# [Requirement]
In the entries below, count every line that has the string "loop", and answer with that count alone.

# [Input]
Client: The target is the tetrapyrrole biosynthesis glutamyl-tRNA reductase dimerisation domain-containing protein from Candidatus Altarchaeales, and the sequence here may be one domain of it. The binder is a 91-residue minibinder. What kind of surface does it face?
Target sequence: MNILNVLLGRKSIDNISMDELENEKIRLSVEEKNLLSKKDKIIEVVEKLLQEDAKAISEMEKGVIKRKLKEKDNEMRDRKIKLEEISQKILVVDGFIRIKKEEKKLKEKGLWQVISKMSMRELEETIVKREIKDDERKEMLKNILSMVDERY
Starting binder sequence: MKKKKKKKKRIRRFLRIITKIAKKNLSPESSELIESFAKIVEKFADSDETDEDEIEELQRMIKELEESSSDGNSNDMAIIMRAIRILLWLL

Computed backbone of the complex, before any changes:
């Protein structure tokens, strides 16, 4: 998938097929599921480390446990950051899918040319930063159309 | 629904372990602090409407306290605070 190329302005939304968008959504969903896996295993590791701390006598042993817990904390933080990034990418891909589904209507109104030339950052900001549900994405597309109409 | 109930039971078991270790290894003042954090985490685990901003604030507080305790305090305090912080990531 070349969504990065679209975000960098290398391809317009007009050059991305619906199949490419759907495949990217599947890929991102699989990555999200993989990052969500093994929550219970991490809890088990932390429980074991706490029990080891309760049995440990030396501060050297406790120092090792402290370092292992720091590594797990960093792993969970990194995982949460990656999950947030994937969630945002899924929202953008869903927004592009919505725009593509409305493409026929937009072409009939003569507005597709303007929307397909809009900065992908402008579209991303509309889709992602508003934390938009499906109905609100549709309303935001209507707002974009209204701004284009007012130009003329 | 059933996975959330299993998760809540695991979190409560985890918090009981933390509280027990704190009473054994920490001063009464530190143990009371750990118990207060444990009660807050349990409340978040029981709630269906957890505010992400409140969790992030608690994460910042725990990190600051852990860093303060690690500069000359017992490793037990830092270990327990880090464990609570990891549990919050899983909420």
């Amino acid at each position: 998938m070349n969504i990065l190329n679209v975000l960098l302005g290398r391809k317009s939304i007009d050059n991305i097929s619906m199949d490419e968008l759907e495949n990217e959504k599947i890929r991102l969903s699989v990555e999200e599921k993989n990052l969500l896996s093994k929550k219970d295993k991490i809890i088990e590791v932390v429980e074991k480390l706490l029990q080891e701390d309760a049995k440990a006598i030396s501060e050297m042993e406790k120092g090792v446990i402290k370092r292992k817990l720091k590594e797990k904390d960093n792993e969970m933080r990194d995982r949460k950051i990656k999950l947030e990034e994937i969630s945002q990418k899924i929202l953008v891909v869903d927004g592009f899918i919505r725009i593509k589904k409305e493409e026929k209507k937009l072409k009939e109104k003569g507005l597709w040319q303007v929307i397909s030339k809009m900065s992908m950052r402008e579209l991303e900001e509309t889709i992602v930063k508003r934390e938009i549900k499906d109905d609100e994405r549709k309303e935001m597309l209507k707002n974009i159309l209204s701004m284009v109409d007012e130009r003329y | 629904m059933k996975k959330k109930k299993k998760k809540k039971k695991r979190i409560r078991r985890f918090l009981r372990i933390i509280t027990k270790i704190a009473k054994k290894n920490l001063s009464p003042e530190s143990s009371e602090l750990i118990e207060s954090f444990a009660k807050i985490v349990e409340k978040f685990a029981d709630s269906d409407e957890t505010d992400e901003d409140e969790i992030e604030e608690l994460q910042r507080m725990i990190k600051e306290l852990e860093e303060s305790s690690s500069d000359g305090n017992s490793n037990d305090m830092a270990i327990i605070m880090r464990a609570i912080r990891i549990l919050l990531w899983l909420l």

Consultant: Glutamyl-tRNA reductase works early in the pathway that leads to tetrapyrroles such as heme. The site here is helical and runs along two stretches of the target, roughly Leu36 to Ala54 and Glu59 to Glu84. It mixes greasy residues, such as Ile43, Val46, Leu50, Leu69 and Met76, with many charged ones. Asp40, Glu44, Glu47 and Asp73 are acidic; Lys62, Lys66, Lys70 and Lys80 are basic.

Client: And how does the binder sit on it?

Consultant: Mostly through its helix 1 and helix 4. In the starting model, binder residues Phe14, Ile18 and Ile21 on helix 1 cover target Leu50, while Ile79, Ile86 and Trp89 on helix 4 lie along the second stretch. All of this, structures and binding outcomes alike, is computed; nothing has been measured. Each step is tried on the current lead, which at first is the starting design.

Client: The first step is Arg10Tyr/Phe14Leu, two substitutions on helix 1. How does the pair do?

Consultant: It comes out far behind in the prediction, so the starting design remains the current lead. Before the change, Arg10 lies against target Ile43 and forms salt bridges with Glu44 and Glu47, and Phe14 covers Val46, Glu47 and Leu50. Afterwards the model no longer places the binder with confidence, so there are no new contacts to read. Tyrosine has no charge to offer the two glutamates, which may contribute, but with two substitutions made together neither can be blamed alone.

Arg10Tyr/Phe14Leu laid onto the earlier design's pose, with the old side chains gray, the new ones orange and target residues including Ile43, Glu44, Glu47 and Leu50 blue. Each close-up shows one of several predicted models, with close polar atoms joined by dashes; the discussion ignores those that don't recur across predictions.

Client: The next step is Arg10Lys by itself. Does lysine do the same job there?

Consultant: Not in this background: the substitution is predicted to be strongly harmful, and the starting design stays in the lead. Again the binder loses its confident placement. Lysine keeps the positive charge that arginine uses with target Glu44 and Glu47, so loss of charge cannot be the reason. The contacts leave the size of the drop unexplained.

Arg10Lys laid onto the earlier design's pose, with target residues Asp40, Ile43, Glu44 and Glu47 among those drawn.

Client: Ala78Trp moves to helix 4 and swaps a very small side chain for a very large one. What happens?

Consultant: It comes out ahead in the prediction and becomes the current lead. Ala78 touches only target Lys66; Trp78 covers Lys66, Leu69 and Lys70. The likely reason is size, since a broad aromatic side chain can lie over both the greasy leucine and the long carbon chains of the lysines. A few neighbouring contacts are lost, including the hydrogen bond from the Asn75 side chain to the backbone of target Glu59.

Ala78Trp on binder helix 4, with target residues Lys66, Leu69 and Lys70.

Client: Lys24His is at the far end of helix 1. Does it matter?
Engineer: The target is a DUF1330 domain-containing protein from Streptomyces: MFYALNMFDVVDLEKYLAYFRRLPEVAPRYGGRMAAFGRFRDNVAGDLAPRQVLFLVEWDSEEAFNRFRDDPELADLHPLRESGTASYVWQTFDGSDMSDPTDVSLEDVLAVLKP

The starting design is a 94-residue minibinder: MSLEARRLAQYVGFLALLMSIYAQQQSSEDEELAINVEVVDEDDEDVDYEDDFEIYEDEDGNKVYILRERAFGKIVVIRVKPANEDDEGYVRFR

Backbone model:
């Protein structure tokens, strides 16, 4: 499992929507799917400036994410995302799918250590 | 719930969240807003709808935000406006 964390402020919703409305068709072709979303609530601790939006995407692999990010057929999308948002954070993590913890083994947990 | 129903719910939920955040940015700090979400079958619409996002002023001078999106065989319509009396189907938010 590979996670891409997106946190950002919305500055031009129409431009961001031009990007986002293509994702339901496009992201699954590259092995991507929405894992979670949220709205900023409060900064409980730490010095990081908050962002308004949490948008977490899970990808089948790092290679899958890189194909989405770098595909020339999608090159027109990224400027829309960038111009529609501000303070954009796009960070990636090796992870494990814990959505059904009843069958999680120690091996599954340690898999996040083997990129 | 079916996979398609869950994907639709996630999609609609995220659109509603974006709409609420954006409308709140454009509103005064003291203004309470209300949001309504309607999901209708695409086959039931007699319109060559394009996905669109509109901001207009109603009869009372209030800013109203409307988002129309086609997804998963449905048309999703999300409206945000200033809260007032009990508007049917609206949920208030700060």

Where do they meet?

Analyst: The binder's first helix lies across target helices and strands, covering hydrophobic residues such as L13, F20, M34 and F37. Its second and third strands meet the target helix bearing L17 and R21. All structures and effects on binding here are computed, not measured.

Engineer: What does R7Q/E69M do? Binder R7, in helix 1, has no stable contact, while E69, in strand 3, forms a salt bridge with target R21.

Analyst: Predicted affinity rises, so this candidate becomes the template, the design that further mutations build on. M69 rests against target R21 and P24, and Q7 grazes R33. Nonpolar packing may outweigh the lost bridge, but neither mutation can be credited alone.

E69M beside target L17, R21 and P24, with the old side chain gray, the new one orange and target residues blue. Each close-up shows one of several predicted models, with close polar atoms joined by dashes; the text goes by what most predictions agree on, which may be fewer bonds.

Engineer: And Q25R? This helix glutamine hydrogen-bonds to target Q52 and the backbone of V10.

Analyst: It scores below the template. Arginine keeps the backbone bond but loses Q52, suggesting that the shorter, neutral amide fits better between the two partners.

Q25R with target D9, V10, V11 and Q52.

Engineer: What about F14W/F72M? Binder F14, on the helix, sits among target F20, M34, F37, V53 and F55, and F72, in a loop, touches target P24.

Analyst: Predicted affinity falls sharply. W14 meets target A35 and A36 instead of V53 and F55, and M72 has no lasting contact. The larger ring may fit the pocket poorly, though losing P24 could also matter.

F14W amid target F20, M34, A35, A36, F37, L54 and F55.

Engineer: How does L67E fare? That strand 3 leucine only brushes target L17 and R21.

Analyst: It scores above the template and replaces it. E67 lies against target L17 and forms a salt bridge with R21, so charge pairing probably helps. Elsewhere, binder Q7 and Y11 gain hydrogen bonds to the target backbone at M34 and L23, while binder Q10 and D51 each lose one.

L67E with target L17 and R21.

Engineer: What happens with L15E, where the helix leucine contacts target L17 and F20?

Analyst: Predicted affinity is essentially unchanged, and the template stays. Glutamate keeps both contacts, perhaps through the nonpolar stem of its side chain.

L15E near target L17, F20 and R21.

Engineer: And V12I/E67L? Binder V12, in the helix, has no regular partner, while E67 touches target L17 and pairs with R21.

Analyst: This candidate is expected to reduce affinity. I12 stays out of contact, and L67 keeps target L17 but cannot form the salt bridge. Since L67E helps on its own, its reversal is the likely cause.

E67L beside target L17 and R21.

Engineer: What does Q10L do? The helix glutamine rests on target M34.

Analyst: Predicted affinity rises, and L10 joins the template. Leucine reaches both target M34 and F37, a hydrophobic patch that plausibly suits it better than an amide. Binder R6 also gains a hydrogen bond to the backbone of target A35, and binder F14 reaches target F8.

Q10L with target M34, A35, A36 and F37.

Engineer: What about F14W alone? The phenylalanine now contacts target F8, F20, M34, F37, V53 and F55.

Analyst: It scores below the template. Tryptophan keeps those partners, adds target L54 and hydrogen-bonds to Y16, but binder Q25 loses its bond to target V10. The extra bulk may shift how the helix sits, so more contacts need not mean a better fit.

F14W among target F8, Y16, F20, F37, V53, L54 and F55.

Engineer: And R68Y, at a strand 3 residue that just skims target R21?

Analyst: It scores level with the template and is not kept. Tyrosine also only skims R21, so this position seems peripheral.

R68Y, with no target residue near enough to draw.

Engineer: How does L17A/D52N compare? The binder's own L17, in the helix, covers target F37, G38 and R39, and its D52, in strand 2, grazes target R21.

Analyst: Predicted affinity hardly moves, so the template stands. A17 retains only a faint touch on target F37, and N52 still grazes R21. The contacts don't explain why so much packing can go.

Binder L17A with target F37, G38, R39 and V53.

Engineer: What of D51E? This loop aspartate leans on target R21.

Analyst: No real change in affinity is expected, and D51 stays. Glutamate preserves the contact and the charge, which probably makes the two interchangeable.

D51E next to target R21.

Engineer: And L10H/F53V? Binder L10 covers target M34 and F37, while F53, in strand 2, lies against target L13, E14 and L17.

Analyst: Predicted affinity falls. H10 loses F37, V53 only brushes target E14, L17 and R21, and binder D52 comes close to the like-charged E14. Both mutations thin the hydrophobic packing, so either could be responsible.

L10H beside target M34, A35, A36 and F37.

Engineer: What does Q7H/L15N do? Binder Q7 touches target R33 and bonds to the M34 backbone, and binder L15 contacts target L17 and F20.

# [Completed task]
2